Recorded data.
══════════

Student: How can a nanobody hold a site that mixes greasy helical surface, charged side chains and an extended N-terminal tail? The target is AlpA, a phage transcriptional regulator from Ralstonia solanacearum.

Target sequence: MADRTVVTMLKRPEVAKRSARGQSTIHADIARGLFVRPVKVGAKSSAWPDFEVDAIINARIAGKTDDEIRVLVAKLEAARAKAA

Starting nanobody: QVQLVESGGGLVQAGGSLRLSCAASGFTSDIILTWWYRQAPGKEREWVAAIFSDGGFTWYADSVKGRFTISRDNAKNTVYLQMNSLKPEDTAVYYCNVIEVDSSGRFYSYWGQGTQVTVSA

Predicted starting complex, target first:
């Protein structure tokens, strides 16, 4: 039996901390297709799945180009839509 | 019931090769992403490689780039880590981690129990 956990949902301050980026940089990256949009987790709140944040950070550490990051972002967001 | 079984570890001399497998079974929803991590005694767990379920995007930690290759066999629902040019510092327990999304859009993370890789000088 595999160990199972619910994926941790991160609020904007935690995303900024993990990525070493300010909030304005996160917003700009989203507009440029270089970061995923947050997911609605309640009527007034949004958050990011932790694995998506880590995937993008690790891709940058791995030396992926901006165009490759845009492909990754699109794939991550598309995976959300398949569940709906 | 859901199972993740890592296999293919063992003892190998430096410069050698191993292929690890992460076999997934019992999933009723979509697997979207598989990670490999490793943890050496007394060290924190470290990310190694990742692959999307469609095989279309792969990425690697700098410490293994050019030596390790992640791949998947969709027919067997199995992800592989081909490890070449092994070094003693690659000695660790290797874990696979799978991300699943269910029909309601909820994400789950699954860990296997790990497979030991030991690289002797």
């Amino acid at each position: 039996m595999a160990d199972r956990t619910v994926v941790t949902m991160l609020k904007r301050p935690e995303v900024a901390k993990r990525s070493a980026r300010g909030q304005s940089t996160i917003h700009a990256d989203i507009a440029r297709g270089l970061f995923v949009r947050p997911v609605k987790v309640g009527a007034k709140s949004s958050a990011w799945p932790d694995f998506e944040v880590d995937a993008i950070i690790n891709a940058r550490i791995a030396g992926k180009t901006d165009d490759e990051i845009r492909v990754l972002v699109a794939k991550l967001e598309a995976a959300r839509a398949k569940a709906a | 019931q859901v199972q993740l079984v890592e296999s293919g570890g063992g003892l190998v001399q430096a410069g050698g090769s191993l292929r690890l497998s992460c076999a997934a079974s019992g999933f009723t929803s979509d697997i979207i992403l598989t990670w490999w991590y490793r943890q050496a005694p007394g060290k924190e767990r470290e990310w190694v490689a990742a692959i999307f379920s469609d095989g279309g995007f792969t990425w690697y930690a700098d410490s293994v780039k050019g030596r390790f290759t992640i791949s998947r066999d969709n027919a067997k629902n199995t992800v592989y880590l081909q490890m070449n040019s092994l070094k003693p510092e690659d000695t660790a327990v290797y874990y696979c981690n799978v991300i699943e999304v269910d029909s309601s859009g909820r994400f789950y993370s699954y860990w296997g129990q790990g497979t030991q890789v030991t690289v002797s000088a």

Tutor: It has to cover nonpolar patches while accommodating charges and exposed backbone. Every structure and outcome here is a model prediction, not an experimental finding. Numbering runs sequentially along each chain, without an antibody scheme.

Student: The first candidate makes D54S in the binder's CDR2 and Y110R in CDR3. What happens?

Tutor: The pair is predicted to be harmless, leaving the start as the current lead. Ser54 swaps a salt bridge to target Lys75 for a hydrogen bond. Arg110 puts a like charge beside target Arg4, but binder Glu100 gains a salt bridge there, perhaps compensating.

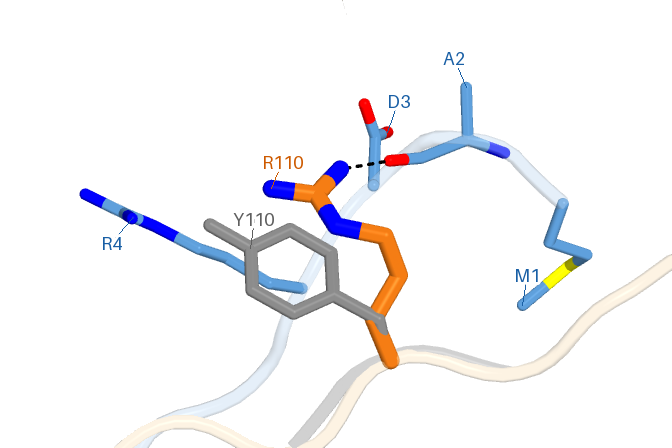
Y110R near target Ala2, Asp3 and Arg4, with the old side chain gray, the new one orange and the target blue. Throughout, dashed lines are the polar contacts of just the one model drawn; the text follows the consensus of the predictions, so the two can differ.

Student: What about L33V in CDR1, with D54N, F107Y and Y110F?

══════════

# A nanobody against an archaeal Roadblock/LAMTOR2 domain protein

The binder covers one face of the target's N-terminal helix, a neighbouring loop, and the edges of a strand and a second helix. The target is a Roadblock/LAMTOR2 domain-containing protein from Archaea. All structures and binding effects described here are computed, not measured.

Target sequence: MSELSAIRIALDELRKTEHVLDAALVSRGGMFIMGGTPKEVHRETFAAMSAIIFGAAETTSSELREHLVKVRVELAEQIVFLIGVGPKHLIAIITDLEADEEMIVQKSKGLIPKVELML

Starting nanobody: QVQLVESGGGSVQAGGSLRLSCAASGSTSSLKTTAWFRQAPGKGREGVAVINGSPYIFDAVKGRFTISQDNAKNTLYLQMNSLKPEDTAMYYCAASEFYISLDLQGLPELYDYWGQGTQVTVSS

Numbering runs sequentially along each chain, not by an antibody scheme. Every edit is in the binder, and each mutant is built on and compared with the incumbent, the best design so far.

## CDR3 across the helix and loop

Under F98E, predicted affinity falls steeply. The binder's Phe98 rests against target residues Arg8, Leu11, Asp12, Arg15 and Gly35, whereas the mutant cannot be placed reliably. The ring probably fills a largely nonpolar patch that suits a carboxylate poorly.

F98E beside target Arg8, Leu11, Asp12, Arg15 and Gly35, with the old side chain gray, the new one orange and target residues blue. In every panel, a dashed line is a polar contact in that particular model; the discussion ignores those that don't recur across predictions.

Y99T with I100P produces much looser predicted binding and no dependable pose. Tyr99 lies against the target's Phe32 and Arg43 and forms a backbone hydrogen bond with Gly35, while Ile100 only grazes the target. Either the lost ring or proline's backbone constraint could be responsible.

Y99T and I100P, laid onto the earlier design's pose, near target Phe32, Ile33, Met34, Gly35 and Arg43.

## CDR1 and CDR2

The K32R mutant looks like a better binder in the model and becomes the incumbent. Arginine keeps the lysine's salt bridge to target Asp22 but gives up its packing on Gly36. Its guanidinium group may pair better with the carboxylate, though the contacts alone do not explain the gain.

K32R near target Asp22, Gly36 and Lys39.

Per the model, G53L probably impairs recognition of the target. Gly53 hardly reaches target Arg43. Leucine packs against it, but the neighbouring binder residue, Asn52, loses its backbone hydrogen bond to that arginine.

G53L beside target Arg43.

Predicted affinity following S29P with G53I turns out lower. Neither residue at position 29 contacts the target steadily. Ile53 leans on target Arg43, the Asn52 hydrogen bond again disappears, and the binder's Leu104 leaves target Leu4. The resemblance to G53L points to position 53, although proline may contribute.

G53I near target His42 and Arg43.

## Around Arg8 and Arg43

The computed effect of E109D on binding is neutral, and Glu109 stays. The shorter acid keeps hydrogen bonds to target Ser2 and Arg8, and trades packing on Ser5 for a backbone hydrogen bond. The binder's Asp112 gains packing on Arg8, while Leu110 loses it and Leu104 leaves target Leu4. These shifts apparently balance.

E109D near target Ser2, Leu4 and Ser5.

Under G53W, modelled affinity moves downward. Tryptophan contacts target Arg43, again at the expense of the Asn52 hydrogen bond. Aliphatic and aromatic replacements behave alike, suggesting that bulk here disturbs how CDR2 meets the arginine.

══════════

Work item. Within this data, count the lines that include the string "sequence" and write the number with nothing else.

Solution for this task. 2